2008 Nov: Israel breaks ceasefire by sending ground troops into Gaza. Rocket fire resumes sparking exchanges.
2008 Dec 19: Attempts to renew ceasefire fail amid mutual recriminations.
2008 Dec 27: Israel launches operation Cast Lead attacking buildings and facilities connected to Hamas.

The Intelligence and Terrorism Centre, Isreal, published the following statistics:

  • May: 149 rockets
  • June: 84 rockets before ceasefire, 3 after (not by Hamas, according to Israel)
  • July: 8 (not by Hamas, according to Israel)
  • August: 3 (not by Hamas, according to Israel)
  • September: 3 (not by Hamas, according to Israel)
  • October: 1 (not by Hamas, according to Israel)

On November 4, Israel launches an attack in Gaza against Hamas, killing six, breaking the ceasefire.

  • November: 68 rockets
  • December: 52 rockets (before the Isreali pounding of Gaza)

Kristof, in other words, fails to mention both Hamas’ strict abidance to the June ceasefire during the months of July, August, September and October, as well as the Israeli failure to keep to that same ceasefire on 4 November.
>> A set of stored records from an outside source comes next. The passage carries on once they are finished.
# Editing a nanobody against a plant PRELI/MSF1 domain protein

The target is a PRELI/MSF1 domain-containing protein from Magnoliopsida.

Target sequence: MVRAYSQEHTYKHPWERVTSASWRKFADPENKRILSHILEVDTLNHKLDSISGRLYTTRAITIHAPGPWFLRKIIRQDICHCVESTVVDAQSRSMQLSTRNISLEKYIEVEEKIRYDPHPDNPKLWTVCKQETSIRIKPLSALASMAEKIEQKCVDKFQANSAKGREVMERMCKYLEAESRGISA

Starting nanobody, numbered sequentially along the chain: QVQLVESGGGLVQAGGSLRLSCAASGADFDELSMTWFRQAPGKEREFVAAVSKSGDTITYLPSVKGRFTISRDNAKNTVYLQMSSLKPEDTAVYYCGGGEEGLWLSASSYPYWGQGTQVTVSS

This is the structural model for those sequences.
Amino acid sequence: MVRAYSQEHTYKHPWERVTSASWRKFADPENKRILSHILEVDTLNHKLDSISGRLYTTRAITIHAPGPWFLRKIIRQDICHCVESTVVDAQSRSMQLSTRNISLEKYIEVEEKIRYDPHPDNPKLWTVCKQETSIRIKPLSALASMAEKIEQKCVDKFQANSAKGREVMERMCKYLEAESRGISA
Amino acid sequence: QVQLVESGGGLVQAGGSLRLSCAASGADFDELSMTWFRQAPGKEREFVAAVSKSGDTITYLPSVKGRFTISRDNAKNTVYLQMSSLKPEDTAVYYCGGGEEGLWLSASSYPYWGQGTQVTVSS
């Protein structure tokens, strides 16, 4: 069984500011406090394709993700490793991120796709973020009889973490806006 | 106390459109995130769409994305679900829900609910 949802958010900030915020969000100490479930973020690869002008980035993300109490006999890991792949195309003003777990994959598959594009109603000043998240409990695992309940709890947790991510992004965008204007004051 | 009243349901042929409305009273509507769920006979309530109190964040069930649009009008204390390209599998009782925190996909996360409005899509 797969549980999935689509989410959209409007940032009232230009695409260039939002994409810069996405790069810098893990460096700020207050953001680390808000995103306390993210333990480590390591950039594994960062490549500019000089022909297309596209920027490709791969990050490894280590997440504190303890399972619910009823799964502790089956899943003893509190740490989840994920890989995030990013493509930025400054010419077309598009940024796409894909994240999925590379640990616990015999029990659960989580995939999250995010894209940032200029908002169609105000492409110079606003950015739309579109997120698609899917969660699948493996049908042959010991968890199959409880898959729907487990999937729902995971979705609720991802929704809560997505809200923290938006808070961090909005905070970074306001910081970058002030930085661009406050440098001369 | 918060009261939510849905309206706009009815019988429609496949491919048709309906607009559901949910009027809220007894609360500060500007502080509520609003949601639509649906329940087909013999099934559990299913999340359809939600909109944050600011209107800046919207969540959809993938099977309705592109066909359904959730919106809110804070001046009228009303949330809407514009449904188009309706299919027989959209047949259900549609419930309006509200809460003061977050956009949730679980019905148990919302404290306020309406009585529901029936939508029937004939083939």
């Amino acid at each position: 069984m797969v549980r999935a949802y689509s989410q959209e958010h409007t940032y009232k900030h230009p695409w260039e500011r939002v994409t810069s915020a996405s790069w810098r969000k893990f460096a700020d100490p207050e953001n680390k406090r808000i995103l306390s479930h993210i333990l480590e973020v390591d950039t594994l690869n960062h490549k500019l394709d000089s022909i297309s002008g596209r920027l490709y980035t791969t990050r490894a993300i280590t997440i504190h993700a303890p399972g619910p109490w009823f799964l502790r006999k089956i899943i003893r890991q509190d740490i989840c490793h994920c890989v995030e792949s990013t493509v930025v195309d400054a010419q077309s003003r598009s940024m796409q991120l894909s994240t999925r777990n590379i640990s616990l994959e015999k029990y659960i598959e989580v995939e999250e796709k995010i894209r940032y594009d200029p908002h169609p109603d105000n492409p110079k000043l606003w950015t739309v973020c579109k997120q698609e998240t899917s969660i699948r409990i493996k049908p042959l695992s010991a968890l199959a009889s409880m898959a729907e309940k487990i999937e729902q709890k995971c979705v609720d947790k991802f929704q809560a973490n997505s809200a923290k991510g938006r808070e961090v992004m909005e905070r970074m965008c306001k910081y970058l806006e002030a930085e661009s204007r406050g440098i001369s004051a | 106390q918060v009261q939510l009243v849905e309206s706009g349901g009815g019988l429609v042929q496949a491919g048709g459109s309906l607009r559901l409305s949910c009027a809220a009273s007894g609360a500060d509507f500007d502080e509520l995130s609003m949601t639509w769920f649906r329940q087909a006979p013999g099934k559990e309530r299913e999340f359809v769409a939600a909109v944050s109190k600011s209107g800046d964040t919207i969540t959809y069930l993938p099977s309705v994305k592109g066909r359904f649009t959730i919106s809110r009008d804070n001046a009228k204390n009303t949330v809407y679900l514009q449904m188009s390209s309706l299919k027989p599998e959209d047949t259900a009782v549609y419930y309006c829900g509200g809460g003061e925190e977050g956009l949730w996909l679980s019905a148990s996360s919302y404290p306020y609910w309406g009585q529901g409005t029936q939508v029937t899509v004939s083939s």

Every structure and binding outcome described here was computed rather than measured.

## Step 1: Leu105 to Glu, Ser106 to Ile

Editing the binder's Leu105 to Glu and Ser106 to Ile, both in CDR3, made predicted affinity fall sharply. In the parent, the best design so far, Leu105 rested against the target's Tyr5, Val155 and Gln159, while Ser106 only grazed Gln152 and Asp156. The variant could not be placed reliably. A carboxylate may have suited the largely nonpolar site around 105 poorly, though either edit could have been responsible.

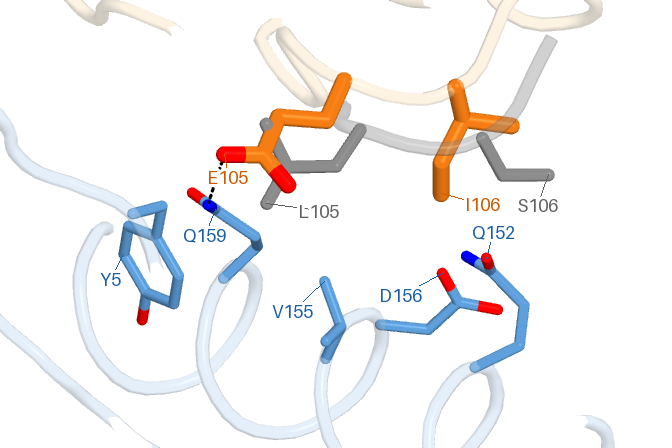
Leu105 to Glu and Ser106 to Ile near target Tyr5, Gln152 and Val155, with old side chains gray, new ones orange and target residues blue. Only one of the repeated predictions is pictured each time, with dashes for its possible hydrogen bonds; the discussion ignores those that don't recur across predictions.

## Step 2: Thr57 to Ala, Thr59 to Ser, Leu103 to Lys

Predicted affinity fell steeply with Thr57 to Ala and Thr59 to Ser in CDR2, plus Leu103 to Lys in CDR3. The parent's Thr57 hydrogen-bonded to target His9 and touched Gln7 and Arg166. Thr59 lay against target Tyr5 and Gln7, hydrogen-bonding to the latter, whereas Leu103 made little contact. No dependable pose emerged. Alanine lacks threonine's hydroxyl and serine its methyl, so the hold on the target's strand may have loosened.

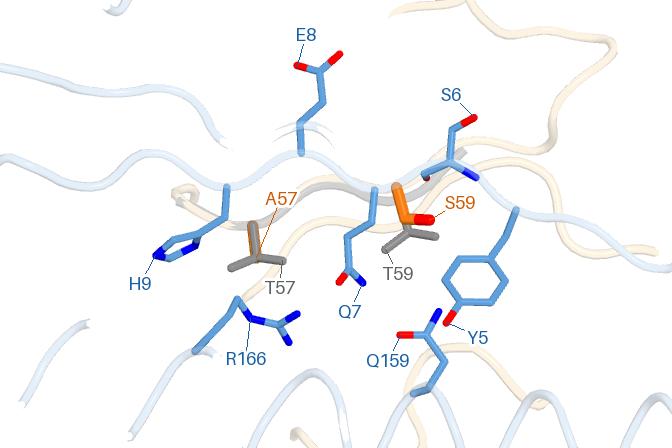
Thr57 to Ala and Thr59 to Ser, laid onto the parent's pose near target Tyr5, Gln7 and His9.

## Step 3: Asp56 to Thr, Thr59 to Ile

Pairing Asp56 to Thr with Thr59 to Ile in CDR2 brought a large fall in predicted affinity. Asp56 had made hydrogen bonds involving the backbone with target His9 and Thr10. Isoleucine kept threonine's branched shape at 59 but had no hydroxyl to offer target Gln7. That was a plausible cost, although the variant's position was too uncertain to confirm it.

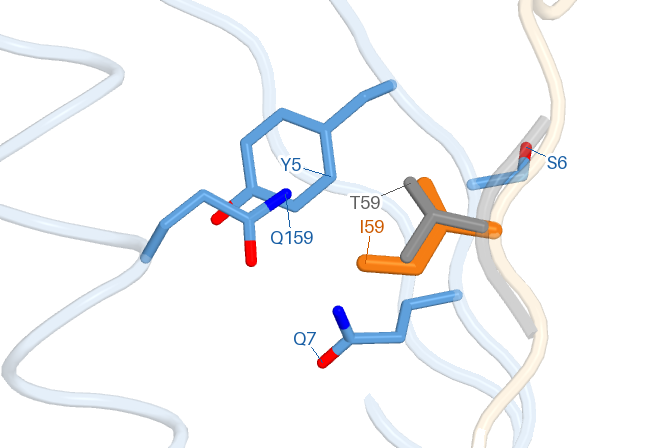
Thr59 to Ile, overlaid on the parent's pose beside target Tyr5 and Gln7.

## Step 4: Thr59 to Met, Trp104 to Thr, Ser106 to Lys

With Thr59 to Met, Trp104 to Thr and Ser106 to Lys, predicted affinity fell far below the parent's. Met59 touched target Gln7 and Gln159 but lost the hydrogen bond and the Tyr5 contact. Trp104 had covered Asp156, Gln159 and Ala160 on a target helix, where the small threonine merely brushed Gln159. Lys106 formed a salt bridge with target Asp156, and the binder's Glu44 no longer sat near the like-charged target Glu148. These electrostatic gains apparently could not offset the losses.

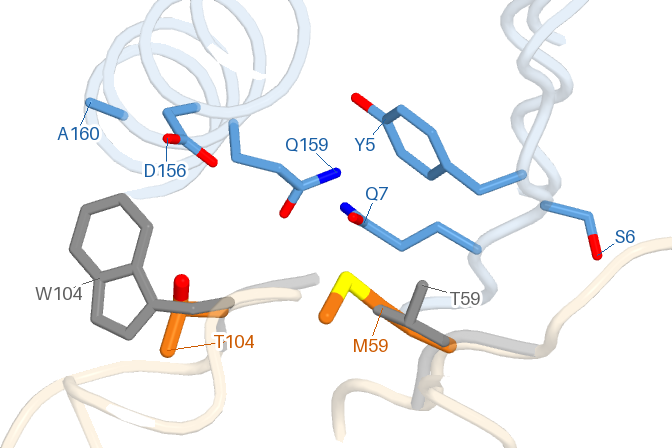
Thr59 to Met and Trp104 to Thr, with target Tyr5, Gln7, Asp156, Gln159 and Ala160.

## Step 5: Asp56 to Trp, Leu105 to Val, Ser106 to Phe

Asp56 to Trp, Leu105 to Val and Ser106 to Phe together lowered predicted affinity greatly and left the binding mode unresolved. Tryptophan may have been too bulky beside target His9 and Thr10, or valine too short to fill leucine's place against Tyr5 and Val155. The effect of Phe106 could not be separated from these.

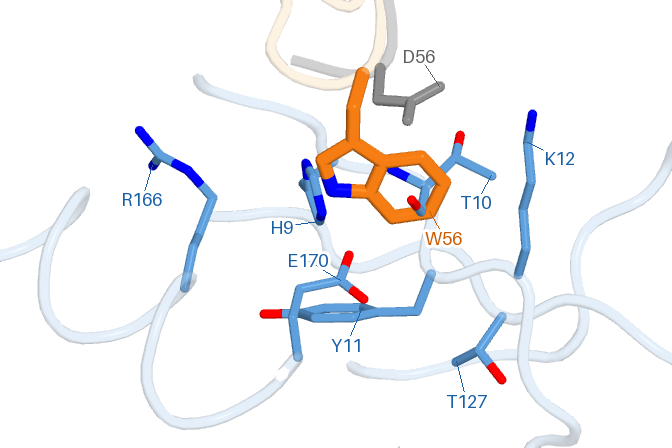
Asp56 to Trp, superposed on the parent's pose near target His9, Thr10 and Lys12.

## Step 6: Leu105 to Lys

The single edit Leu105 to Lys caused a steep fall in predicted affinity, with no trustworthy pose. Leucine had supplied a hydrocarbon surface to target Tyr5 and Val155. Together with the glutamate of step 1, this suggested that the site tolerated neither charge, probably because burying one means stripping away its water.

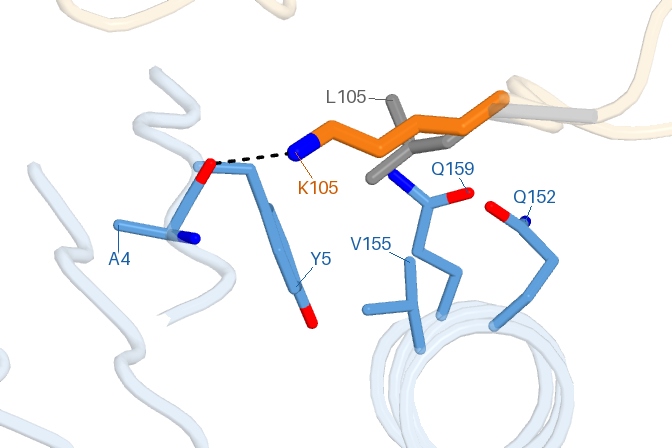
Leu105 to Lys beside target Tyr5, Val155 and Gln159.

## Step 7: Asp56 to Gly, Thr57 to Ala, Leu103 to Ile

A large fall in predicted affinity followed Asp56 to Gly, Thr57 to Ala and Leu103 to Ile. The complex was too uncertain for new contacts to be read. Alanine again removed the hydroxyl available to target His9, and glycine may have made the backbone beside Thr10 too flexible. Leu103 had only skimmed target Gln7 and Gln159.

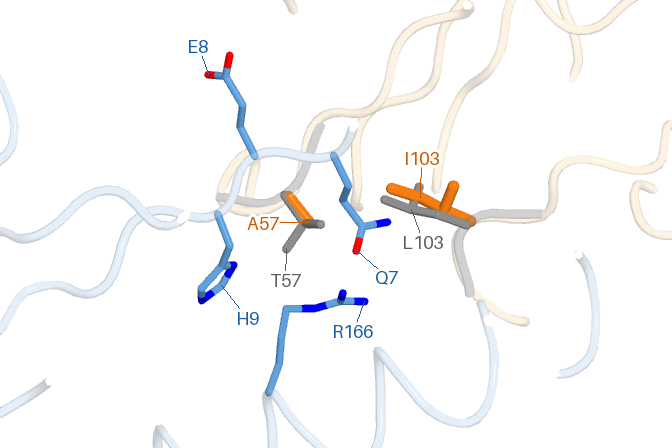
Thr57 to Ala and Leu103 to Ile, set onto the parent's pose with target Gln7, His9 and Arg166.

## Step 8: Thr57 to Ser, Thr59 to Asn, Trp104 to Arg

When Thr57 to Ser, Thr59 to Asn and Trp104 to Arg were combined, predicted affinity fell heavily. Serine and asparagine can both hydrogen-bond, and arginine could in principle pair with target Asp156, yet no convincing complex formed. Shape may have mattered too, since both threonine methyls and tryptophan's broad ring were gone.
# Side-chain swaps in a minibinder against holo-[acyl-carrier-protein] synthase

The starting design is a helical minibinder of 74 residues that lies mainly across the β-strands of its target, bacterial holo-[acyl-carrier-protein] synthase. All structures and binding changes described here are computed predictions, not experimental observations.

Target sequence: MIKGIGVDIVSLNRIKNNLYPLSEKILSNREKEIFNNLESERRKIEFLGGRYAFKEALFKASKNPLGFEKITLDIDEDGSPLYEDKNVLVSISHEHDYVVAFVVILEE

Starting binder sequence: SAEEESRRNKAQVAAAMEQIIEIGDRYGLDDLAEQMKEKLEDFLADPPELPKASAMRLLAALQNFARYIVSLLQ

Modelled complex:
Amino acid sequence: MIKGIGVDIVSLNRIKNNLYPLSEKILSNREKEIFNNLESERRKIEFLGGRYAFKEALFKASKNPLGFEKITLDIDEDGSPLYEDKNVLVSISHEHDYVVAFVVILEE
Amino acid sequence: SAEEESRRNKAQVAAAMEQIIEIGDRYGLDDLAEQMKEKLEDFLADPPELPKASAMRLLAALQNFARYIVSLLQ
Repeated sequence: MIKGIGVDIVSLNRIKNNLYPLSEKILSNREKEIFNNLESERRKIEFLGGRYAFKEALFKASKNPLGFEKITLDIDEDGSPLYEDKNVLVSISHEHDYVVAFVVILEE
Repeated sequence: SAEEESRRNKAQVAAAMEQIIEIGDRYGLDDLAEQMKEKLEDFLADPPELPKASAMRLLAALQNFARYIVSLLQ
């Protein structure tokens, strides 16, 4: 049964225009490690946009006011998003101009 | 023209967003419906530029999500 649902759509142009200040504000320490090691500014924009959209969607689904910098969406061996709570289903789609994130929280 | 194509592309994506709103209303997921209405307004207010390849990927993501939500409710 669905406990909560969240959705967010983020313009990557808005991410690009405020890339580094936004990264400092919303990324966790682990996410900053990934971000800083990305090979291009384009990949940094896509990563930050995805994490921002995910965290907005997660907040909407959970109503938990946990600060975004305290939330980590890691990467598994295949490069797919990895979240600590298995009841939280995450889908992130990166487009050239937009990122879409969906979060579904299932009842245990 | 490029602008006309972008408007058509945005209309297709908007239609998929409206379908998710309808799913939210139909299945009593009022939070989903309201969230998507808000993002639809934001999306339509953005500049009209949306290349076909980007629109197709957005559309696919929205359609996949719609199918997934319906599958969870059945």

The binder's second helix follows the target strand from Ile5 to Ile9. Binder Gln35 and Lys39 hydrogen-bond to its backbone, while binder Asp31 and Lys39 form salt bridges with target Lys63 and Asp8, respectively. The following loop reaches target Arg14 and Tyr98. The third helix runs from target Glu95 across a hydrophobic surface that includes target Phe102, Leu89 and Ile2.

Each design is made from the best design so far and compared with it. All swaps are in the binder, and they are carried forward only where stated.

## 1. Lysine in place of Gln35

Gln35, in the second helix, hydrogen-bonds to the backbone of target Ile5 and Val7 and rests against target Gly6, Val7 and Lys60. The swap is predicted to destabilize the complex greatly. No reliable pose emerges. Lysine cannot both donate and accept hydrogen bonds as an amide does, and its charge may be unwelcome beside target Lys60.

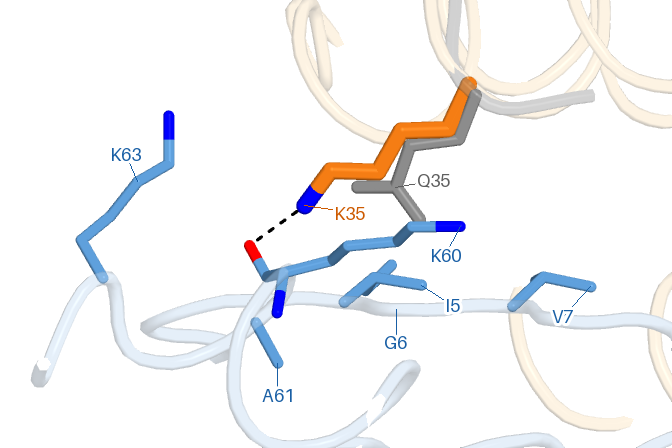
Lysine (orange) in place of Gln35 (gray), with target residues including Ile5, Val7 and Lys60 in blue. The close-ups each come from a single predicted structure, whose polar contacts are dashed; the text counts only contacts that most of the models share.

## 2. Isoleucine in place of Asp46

Absent that context, the 120 rockets fired by Hamas in November and December are indeed a profound provocation. Given the events, it was Israel that provoked Hamas into resuming its rocket fire.

As always, it is the civilian population that suffers the most. Hamas benefits from all the casualties that the Israelis are causing amongst Palestinian civilians (see Petiskas’ post earlier). This radicalisation of the Palestinian people translates into even more violence by Hamas and Israel.

Sanity is elsewhere.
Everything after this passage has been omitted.